Al Perkins, a good friend and collaborator of Parsons', performed the song's pedal steel guitar. Jagger sang lead vocals and was accompanied by Richards on backing. Richards provided the song's base of acoustic guitar and electric Telecaster. Mick Taylor played bass and Charlie Watts was on drums. Organ was played by Jim Price and piano by Nicky Hopkins.
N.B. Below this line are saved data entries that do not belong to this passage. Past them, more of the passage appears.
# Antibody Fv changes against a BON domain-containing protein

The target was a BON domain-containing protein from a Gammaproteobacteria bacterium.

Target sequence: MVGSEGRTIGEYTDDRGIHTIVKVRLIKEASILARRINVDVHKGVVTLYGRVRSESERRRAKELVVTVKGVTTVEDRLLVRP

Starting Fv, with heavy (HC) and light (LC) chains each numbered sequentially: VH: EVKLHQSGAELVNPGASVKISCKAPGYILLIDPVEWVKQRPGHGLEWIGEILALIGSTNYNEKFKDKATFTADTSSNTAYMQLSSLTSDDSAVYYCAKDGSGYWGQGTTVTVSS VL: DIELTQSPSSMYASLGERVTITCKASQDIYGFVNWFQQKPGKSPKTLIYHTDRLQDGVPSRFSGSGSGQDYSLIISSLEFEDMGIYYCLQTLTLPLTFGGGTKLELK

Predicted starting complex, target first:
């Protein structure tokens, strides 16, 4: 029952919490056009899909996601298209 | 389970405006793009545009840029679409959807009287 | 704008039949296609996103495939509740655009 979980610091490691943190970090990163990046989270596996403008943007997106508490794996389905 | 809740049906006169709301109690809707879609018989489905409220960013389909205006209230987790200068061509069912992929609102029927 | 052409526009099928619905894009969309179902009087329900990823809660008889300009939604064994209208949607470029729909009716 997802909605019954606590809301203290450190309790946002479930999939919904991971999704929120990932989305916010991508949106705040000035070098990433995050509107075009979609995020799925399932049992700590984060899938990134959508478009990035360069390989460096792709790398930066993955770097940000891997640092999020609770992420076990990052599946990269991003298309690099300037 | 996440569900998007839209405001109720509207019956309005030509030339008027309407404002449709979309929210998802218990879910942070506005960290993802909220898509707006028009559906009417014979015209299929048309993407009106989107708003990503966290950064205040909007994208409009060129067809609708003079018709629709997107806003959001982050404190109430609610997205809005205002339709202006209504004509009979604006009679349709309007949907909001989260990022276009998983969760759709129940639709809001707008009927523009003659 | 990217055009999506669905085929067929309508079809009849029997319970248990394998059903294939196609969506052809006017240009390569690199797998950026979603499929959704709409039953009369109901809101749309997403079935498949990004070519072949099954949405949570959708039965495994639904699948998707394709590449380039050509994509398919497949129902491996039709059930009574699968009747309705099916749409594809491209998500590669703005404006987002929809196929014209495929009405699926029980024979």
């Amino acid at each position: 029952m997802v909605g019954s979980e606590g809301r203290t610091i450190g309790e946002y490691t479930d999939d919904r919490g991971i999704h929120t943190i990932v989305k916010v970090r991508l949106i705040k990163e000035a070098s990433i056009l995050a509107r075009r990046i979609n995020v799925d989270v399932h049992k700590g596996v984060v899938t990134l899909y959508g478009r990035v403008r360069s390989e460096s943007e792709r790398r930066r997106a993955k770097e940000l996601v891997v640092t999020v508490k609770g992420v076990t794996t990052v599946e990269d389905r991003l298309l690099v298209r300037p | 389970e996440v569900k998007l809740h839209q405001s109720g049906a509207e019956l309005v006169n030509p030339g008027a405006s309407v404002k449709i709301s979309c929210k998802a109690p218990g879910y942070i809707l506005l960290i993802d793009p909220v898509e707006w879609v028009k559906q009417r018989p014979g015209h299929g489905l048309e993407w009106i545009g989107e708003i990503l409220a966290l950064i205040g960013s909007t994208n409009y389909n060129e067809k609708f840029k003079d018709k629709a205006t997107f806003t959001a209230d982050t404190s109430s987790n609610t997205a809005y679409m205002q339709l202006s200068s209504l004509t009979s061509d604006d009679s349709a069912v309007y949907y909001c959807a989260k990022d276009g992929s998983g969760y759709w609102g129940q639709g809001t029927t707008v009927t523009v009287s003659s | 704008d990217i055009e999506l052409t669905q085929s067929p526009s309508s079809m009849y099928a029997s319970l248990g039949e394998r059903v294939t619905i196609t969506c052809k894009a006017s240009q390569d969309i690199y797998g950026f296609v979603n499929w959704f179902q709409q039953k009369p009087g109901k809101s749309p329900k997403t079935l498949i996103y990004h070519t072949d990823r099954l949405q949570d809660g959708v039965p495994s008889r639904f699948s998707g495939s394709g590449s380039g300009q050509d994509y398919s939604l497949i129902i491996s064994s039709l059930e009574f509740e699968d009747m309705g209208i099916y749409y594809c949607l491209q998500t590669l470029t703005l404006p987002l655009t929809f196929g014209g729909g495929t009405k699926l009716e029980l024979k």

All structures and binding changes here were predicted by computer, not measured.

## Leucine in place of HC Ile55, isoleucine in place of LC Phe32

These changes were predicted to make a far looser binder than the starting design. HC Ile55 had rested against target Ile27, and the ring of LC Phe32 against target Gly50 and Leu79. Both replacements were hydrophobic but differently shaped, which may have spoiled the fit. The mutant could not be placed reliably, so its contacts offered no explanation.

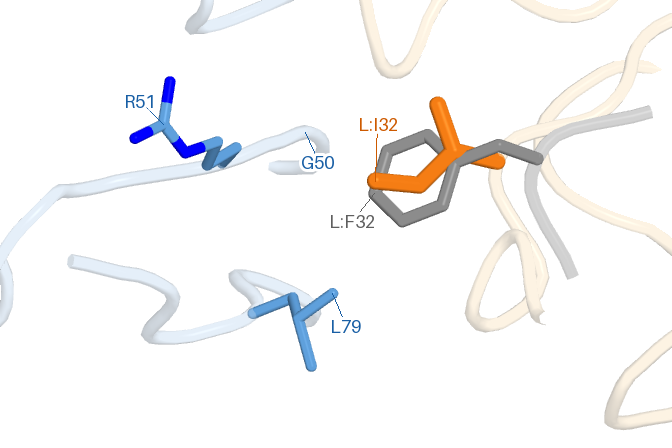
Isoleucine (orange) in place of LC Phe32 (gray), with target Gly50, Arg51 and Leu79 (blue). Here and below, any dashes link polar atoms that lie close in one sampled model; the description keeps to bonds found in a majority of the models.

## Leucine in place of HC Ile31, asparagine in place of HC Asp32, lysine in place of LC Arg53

Basic tracking took place in Richards' basement in the South of France during the summer of 1971, and overdubs were done in Los Angeles' Sunset Sound Studios between December 1971 and March 1972.

Janovitz wrote of the lyrics: "'Torn and Frayed' follows a vagabond-like guitar player whose 'coat is torn and frayed'":

Well the ballrooms and smelly bordellos, and dressing rooms filled with parasites
On stage the band has got problems, they're a bag of nerves on first nights
He ain't tied down to no home town, yeah, and you thought he was reckless
You think he's bad, he thinks you're mad, yeah, and the guitar player gets restless.

==Live performances==
"Torn and Frayed" was first performed by the Stones on the opening night of the 1972 tour of America in Vancouver, Canada, but was subsequently dropped from the setlist and not played again until the fall 2002 leg of the Licks Tour at several theater shows.

In 2009, it was covered by The Black Crowes on Warpaint Live.

Phish also covered it during their live cover of the entire Exile on Main St. album on 31 October 2009; they also performed it in another of their live shows in Cincinnati on 21 November 2009, during their Superball IX festival in 2011, in Pittsburgh on 23 June 2012, at Saratoga Performing Arts Center on 7 July 2012, and at Moon Palace, Mexico on 20 February 2020. Another performance of the song was on 27 August 2021 at The Gorge Amphitheatre, as tribute to Charlie Watts.